What is required: All lines in the material containing the word "MEQGLTDTFHPDTPATRADTVTYLWKLAGKPSANDTVTFTDVAPGTEYADAVAWAVEQGITSGTSATTFSPDTTCTRGQIVTFLYRNFAE" need to be copied.

The input:
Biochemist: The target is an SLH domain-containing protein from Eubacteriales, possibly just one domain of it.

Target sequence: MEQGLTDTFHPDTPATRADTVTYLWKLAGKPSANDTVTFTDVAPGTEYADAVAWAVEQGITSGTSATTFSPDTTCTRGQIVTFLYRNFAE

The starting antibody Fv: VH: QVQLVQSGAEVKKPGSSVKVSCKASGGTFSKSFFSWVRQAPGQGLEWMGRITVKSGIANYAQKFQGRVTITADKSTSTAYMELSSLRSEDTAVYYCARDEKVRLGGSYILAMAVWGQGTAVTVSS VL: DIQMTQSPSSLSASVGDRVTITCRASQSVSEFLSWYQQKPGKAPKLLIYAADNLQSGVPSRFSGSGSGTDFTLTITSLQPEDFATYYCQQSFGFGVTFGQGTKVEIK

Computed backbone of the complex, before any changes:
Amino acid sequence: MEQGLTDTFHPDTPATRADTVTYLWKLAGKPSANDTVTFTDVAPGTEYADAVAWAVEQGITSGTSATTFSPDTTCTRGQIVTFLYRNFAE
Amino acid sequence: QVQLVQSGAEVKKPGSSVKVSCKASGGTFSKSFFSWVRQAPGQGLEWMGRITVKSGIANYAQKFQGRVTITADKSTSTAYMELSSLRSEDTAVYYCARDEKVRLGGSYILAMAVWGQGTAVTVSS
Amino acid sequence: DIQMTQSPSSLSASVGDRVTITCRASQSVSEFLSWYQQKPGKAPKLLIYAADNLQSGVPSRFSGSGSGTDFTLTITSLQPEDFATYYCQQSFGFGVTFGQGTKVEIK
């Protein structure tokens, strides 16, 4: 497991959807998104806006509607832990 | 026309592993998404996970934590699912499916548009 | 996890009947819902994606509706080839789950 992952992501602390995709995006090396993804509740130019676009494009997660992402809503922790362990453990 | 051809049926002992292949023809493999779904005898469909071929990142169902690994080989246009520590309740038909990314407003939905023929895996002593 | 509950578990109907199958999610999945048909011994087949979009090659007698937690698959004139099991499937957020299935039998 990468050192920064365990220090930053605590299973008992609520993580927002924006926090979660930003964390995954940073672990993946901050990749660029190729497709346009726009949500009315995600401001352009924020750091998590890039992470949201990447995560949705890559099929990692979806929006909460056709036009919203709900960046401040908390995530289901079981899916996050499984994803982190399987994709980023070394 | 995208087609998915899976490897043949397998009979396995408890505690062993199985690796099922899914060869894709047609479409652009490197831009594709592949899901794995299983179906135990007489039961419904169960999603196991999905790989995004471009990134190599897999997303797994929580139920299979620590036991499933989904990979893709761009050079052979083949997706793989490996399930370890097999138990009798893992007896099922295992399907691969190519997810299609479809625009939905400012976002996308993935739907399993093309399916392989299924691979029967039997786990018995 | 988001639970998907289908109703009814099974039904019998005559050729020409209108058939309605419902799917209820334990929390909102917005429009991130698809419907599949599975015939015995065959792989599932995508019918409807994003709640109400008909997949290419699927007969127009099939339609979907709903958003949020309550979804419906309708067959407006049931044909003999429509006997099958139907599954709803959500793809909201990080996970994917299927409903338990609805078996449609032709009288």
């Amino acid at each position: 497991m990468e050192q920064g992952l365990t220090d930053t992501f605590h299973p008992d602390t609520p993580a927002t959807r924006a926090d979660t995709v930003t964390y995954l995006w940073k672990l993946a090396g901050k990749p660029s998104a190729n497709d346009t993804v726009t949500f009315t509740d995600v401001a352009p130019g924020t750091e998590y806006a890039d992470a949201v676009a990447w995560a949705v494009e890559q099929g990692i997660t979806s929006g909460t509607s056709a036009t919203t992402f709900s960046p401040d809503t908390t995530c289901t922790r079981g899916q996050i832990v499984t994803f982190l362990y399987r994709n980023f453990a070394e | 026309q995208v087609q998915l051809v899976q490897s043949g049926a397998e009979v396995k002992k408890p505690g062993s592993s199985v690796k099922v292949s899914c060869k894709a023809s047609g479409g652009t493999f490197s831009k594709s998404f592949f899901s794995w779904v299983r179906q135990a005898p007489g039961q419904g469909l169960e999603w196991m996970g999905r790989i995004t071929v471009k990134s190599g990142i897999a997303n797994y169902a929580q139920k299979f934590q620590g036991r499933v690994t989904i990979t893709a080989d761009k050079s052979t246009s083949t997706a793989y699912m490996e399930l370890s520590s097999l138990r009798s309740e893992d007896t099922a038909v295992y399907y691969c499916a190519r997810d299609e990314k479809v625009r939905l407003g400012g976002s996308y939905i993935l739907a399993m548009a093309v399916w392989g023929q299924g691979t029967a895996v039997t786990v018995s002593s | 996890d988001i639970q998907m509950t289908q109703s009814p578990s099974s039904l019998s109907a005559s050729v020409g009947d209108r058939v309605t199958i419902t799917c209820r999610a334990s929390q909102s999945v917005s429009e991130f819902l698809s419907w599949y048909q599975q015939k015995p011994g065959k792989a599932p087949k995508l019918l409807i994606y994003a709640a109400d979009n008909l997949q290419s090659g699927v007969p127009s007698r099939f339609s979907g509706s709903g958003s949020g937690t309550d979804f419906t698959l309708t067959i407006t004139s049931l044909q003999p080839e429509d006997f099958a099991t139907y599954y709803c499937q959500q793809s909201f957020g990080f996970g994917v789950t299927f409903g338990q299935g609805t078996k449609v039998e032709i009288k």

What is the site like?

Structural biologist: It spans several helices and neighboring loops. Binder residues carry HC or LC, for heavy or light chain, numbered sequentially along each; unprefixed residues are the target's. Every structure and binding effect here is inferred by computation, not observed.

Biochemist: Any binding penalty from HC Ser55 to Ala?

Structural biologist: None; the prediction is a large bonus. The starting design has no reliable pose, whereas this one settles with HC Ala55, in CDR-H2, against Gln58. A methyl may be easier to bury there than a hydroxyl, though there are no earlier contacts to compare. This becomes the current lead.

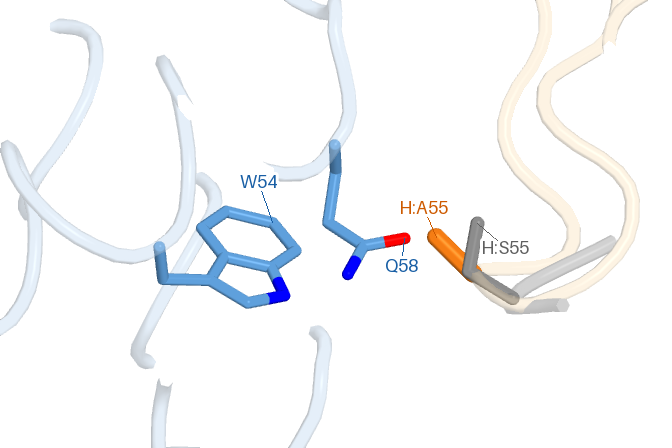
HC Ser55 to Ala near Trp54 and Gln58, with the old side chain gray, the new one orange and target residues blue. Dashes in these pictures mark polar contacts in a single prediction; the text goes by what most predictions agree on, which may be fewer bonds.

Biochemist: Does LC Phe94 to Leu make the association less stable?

Written answer:
Target sequence: MEQGLTDTFHPDTPATRADTVTYLWKLAGKPSANDTVTFTDVAPGTEYADAVAWAVEQGITSGTSATTFSPDTTCTRGQIVTFLYRNFAE
Amino acid sequence: MEQGLTDTFHPDTPATRADTVTYLWKLAGKPSANDTVTFTDVAPGTEYADAVAWAVEQGITSGTSATTFSPDTTCTRGQIVTFLYRNFAE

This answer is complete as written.